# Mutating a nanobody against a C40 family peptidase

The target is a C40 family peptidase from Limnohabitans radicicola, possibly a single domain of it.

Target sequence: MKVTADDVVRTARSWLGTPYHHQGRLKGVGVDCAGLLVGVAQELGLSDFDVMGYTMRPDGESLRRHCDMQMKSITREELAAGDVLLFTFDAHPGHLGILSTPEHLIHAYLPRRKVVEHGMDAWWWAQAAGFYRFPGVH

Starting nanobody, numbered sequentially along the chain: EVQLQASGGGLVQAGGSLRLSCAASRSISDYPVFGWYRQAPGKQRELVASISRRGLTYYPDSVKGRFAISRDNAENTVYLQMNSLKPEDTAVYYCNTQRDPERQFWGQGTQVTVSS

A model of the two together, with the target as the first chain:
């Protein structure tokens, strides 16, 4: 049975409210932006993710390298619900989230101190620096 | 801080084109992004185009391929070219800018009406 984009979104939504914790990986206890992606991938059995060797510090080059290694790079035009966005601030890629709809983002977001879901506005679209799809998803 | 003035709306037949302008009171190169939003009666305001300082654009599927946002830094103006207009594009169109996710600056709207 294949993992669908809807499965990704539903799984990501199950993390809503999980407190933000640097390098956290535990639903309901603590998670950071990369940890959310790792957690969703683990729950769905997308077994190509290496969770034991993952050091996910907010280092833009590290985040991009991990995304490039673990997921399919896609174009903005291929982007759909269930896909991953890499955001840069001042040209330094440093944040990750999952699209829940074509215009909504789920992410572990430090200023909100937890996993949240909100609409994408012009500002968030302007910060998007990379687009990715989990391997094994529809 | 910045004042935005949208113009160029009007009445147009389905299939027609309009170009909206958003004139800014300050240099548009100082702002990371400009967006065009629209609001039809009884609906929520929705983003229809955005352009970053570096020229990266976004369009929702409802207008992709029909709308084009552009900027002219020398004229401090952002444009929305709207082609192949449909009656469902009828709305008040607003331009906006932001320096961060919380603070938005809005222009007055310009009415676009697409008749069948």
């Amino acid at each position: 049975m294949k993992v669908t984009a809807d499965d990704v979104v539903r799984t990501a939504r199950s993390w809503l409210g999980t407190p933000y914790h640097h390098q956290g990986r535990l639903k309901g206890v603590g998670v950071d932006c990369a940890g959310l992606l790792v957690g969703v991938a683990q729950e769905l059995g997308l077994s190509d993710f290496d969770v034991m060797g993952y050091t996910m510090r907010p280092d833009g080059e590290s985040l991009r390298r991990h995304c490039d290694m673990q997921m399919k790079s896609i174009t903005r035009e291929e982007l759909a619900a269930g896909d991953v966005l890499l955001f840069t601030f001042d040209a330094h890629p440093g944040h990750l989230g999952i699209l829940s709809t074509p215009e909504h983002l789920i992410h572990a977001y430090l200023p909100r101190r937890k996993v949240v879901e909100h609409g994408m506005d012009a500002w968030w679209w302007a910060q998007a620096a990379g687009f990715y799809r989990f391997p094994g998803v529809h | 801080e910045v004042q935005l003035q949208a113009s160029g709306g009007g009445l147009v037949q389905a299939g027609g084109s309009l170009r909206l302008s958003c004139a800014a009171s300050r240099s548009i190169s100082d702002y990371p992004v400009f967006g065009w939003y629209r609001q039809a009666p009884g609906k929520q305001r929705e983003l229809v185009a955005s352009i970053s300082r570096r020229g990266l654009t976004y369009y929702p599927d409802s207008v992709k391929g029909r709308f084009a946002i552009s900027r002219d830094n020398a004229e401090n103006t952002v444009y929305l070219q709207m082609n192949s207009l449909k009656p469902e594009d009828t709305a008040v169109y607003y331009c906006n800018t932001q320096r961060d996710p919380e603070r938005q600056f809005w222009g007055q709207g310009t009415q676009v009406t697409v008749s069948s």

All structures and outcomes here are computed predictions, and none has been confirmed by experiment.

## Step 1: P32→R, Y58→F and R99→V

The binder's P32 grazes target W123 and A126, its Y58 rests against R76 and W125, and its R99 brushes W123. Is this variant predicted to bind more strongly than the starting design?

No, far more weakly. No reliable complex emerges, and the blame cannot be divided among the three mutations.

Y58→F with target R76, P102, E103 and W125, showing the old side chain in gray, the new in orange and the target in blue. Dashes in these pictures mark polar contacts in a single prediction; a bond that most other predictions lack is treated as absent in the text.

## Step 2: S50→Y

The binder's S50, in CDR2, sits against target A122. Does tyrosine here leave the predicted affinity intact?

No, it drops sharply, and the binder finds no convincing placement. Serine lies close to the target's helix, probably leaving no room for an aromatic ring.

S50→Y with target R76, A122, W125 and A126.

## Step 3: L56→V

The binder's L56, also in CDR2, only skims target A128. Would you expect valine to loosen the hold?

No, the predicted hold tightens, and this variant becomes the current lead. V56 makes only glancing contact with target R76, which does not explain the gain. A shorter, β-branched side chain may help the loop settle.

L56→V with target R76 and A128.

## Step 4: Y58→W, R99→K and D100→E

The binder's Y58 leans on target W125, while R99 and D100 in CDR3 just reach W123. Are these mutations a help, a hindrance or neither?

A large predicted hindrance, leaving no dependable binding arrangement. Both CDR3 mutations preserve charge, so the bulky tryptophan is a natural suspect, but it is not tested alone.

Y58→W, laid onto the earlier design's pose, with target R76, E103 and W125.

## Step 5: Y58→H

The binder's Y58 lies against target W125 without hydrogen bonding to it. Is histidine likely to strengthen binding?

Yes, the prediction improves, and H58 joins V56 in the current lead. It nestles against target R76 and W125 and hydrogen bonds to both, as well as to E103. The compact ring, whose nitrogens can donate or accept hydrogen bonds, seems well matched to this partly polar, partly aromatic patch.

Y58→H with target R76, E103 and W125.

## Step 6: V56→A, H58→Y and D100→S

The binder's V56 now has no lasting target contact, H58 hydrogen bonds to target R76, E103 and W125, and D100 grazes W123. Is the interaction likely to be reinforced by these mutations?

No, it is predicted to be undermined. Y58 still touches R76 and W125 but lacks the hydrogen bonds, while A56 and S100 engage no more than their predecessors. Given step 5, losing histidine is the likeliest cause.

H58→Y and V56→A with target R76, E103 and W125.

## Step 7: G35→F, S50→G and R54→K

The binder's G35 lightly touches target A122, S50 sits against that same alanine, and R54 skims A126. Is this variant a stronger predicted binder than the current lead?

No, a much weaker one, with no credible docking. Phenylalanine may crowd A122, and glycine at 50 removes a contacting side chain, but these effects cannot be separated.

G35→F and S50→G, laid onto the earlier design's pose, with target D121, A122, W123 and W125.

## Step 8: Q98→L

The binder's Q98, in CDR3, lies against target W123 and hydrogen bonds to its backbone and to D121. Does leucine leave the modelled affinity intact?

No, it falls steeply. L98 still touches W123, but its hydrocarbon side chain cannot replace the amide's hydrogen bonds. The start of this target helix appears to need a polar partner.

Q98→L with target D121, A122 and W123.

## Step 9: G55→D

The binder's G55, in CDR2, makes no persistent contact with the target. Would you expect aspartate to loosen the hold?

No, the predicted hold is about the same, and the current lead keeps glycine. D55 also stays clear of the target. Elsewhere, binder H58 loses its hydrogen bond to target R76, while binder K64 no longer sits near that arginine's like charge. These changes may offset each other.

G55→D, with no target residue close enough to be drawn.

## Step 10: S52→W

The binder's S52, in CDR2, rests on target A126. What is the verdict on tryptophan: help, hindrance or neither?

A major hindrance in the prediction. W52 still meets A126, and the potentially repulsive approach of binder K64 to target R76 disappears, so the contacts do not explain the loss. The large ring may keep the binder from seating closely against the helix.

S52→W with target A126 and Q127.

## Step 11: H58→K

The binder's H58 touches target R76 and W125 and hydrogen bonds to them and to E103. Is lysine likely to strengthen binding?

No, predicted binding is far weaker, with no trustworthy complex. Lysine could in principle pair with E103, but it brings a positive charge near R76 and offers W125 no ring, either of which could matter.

*TASK TO CARRY OUT:* Each entry above is to be printed again exactly.

*RESPONSE AREA:*
# Mutating a nanobody against a C40 family peptidase

The target is a C40 family peptidase from Limnohabitans radicicola, possibly a single domain of it.

Target sequence: MKVTADDVVRTARSWLGTPYHHQGRLKGVGVDCAGLLVGVAQELGLSDFDVMGYTMRPDGESLRRHCDMQMKSITREELAAGDVLLFTFDAHPGHLGILSTPEHLIHAYLPRRKVVEHGMDAWWWAQAAGFYRFPGVH

Starting nanobody, numbered sequentially along the chain: EVQLQASGGGLVQAGGSLRLSCAASRSISDYPVFGWYRQAPGKQRELVASISRRGLTYYPDSVKGRFAISRDNAENTVYLQMNSLKPEDTAVYYCNTQRDPERQFWGQGTQVTVSS

A model of the two together, with the target as the first chain:
């Protein structure tokens, strides 16, 4: 049975409210932006993710390298619900989230101190620096 | 801080084109992004185009391929070219800018009406 984009979104939504914790990986206890992606991938059995060797510090080059290694790079035009966005601030890629709809983002977001879901506005679209799809998803 | 003035709306037949302008009171190169939003009666305001300082654009599927946002830094103006207009594009169109996710600056709207 294949993992669908809807499965990704539903799984990501199950993390809503999980407190933000640097390098956290535990639903309901603590998670950071990369940890959310790792957690969703683990729950769905997308077994190509290496969770034991993952050091996910907010280092833009590290985040991009991990995304490039673990997921399919896609174009903005291929982007759909269930896909991953890499955001840069001042040209330094440093944040990750999952699209829940074509215009909504789920992410572990430090200023909100937890996993949240909100609409994408012009500002968030302007910060998007990379687009990715989990391997094994529809 | 910045004042935005949208113009160029009007009445147009389905299939027609309009170009909206958003004139800014300050240099548009100082702002990371400009967006065009629209609001039809009884609906929520929705983003229809955005352009970053570096020229990266976004369009929702409802207008992709029909709308084009552009900027002219020398004229401090952002444009929305709207082609192949449909009656469902009828709305008040607003331009906006932001320096961060919380603070938005809005222009007055310009009415676009697409008749069948």
């Amino acid at each position: 049975m294949k993992v669908t984009a809807d499965d990704v979104v539903r799984t990501a939504r199950s993390w809503l409210g999980t407190p933000y914790h640097h390098q956290g990986r535990l639903k309901g206890v603590g998670v950071d932006c990369a940890g959310l992606l790792v957690g969703v991938a683990q729950e769905l059995g997308l077994s190509d993710f290496d969770v034991m060797g993952y050091t996910m510090r907010p280092d833009g080059e590290s985040l991009r390298r991990h995304c490039d290694m673990q997921m399919k790079s896609i174009t903005r035009e291929e982007l759909a619900a269930g896909d991953v966005l890499l955001f840069t601030f001042d040209a330094h890629p440093g944040h990750l989230g999952i699209l829940s709809t074509p215009e909504h983002l789920i992410h572990a977001y430090l200023p909100r101190r937890k996993v949240v879901e909100h609409g994408m506005d012009a500002w968030w679209w302007a910060q998007a620096a990379g687009f990715y799809r989990f391997p094994g998803v529809h | 801080e910045v004042q935005l003035q949208a113009s160029g709306g009007g009445l147009v037949q389905a299939g027609g084109s309009l170009r909206l302008s958003c004139a800014a009171s300050r240099s548009i190169s100082d702002y990371p992004v400009f967006g065009w939003y629209r609001q039809a009666p009884g609906k929520q305001r929705e983003l229809v185009a955005s352009i970053s300082r570096r020229g990266l654009t976004y369009y929702p599927d409802s207008v992709k391929g029909r709308f084009a946002i552009s900027r002219d830094n020398a004229e401090n103006t952002v444009y929305l070219q709207m082609n192949s207009l449909k009656p469902e594009d009828t709305a008040v169109y607003y331009c906006n800018t932001q320096r961060d996710p919380e603070r938005q600056f809005w222009g007055q709207g310009t009415q676009v009406t697409v008749s069948s």

All structures and outcomes here are computed predictions, and none has been confirmed by experiment.

## Step 1: P32→R, Y58→F and R99→V

The binder's P32 grazes target W123 and A126, its Y58 rests against R76 and W125, and its R99 brushes W123. Is this variant predicted to bind more strongly than the starting design?

No, far more weakly. No reliable complex emerges, and the blame cannot be divided among the three mutations.

Y58→F with target R76, P102, E103 and W125, showing the old side chain in gray, the new in orange and the target in blue. Dashes in these pictures mark polar contacts in a single prediction; a bond that most other predictions lack is treated as absent in the text.

## Step 2: S50→Y

The binder's S50, in CDR2, sits against target A122. Does tyrosine here leave the predicted affinity intact?

No, it drops sharply, and the binder finds no convincing placement. Serine lies close to the target's helix, probably leaving no room for an aromatic ring.

S50→Y with target R76, A122, W125 and A126.

## Step 3: L56→V

The binder's L56, also in CDR2, only skims target A128. Would you expect valine to loosen the hold?

No, the predicted hold tightens, and this variant becomes the current lead. V56 makes only glancing contact with target R76, which does not explain the gain. A shorter, β-branched side chain may help the loop settle.

L56→V with target R76 and A128.

## Step 4: Y58→W, R99→K and D100→E

The binder's Y58 leans on target W125, while R99 and D100 in CDR3 just reach W123. Are these mutations a help, a hindrance or neither?

A large predicted hindrance, leaving no dependable binding arrangement. Both CDR3 mutations preserve charge, so the bulky tryptophan is a natural suspect, but it is not tested alone.

Y58→W, laid onto the earlier design's pose, with target R76, E103 and W125.

## Step 5: Y58→H

The binder's Y58 lies against target W125 without hydrogen bonding to it. Is histidine likely to strengthen binding?

Yes, the prediction improves, and H58 joins V56 in the current lead. It nestles against target R76 and W125 and hydrogen bonds to both, as well as to E103. The compact ring, whose nitrogens can donate or accept hydrogen bonds, seems well matched to this partly polar, partly aromatic patch.

Y58→H with target R76, E103 and W125.

## Step 6: V56→A, H58→Y and D100→S

The binder's V56 now has no lasting target contact, H58 hydrogen bonds to target R76, E103 and W125, and D100 grazes W123. Is the interaction likely to be reinforced by these mutations?

No, it is predicted to be undermined. Y58 still touches R76 and W125 but lacks the hydrogen bonds, while A56 and S100 engage no more than their predecessors. Given step 5, losing histidine is the likeliest cause.

H58→Y and V56→A with target R76, E103 and W125.

## Step 7: G35→F, S50→G and R54→K

The binder's G35 lightly touches target A122, S50 sits against that same alanine, and R54 skims A126. Is this variant a stronger predicted binder than the current lead?

No, a much weaker one, with no credible docking. Phenylalanine may crowd A122, and glycine at 50 removes a contacting side chain, but these effects cannot be separated.

G35→F and S50→G, laid onto the earlier design's pose, with target D121, A122, W123 and W125.

## Step 8: Q98→L

The binder's Q98, in CDR3, lies against target W123 and hydrogen bonds to its backbone and to D121. Does leucine leave the modelled affinity intact?

No, it falls steeply. L98 still touches W123, but its hydrocarbon side chain cannot replace the amide's hydrogen bonds. The start of this target helix appears to need a polar partner.

Q98→L with target D121, A122 and W123.

## Step 9: G55→D

The binder's G55, in CDR2, makes no persistent contact with the target. Would you expect aspartate to loosen the hold?

No, the predicted hold is about the same, and the current lead keeps glycine. D55 also stays clear of the target. Elsewhere, binder H58 loses its hydrogen bond to target R76, while binder K64 no longer sits near that arginine's like charge. These changes may offset each other.

G55→D, with no target residue close enough to be drawn.

## Step 10: S52→W

The binder's S52, in CDR2, rests on target A126. What is the verdict on tryptophan: help, hindrance or neither?

A major hindrance in the prediction. W52 still meets A126, and the potentially repulsive approach of binder K64 to target R76 disappears, so the contacts do not explain the loss. The large ring may keep the binder from seating closely against the helix.

S52→W with target A126 and Q127.

## Step 11: H58→K

The binder's H58 touches target R76 and W125 and hydrogen bonds to them and to E103. Is lysine likely to strengthen binding?

No, predicted binding is far weaker, with no trustworthy complex. Lysine could in principle pair with E103, but it brings a positive charge near R76 and offers W125 no ring, either of which could matter.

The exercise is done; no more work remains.